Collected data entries
== Segment start ==

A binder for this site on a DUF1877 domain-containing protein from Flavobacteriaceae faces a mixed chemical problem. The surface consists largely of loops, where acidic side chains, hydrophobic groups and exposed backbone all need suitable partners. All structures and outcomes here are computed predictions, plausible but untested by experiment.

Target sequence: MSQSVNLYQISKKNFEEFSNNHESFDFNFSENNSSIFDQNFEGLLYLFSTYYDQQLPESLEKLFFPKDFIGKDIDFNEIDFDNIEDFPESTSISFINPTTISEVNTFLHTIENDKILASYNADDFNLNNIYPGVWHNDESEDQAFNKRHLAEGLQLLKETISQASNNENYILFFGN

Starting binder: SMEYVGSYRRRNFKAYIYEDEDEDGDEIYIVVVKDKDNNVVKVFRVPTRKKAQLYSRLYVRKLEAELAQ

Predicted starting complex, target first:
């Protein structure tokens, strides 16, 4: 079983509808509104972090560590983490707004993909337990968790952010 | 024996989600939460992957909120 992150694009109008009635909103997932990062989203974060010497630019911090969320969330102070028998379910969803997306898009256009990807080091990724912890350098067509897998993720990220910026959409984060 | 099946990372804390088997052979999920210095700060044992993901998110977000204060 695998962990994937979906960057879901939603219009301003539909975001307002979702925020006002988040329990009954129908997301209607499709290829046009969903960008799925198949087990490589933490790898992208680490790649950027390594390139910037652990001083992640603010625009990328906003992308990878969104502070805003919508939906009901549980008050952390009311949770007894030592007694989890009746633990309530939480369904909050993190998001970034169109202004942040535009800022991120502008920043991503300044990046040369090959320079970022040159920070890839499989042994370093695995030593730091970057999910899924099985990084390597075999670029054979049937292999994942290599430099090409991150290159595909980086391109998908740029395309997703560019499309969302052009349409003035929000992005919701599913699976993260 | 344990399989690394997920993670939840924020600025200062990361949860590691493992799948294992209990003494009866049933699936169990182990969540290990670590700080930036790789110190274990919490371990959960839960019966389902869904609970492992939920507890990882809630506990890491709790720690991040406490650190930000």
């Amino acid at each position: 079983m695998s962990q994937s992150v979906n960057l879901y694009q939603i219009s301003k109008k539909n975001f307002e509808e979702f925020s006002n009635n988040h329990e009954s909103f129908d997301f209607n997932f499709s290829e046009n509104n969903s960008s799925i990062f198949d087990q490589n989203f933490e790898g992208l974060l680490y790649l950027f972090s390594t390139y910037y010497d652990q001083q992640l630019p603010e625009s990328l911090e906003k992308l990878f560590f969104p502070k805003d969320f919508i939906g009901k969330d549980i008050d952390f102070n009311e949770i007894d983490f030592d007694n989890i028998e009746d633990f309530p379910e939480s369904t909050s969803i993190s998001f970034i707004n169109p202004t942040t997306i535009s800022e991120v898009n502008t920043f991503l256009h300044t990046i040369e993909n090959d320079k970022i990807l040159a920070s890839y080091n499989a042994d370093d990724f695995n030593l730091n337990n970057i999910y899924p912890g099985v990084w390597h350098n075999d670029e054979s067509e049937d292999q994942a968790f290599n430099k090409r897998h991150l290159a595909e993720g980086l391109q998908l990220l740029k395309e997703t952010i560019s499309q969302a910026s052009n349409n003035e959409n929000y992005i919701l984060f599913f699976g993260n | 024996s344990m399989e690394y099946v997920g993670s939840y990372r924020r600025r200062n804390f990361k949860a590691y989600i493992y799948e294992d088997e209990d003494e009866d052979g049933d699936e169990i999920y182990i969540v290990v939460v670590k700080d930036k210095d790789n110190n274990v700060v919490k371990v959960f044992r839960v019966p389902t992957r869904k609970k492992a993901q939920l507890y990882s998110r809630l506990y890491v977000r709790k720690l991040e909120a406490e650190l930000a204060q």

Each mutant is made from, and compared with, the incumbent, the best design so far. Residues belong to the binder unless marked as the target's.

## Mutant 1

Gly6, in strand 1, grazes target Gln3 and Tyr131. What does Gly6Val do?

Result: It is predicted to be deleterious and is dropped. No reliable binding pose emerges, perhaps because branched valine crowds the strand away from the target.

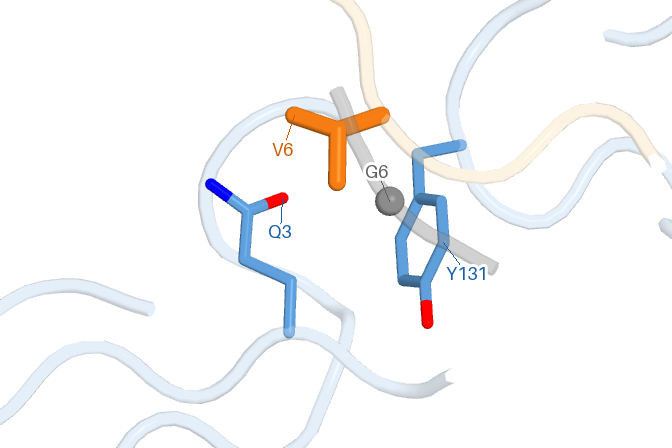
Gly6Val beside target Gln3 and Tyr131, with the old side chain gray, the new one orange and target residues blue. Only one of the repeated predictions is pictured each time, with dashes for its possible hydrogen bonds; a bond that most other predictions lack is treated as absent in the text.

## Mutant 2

== Segment end ==
== Segment start ==

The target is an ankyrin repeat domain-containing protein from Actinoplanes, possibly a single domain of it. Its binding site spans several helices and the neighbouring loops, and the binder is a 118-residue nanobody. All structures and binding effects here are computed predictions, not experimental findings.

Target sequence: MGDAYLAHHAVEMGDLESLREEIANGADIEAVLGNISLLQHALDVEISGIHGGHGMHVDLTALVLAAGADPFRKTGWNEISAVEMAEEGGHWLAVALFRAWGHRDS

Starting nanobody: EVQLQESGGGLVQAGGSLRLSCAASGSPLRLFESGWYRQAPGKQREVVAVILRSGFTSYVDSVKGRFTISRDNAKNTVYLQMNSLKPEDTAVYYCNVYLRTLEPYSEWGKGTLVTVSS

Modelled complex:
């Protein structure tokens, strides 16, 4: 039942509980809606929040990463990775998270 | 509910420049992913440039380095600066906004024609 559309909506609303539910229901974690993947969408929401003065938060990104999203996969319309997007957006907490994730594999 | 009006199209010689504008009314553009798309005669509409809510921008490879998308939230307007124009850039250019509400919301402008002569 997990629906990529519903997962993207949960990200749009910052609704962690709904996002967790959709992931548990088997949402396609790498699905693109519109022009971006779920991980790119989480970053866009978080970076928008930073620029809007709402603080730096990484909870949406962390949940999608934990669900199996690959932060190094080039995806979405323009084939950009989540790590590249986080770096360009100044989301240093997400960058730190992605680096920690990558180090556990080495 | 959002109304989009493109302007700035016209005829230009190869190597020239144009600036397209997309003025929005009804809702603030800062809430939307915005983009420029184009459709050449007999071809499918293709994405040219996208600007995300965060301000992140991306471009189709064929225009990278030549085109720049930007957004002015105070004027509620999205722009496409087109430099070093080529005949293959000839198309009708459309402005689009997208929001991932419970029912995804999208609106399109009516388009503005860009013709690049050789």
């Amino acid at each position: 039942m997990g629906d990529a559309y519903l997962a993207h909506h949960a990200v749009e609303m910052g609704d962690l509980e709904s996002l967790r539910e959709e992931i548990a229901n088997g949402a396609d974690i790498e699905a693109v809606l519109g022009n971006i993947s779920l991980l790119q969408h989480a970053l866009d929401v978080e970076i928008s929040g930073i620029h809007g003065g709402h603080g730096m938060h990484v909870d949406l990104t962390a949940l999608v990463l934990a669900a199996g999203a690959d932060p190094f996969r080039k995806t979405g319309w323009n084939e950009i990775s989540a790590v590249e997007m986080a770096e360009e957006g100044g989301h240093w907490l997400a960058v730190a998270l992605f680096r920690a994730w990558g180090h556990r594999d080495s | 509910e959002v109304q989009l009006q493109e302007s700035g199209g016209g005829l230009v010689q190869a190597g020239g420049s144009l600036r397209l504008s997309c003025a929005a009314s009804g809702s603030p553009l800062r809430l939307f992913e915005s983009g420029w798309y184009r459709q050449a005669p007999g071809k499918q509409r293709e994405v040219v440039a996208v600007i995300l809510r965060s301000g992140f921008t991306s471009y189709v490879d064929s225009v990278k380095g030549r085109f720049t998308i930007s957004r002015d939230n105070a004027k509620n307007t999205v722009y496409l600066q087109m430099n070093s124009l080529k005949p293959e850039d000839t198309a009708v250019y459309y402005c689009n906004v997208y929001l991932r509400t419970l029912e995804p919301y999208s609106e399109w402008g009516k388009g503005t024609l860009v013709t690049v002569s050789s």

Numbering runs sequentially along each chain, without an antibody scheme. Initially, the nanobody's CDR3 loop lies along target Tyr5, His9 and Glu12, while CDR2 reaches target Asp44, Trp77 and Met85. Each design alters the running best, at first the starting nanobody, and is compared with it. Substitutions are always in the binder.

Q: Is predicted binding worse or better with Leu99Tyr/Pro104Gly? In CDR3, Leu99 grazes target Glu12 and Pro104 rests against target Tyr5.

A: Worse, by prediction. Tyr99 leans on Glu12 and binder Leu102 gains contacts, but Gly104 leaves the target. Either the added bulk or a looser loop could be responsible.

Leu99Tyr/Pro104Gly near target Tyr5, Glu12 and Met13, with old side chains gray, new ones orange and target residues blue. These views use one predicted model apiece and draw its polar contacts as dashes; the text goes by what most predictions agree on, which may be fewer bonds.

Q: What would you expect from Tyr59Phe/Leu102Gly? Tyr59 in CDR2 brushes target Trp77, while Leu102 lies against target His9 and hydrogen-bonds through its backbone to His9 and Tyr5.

== Segment end ==

* **WHAT TO PRODUCE**: The lines to show are those in the data above that include "contacts".

* **TASK ANSWER**:
A: Worse, by prediction. Tyr99 leans on Glu12 and binder Leu102 gains contacts, but Gly104 leaves the target. Either the added bulk or a looser loop could be responsible.
Leu99Tyr/Pro104Gly near target Tyr5, Glu12 and Met13, with old side chains gray, new ones orange and target residues blue. These views use one predicted model apiece and draw its polar contacts as dashes; the text goes by what most predictions agree on, which may be fewer bonds.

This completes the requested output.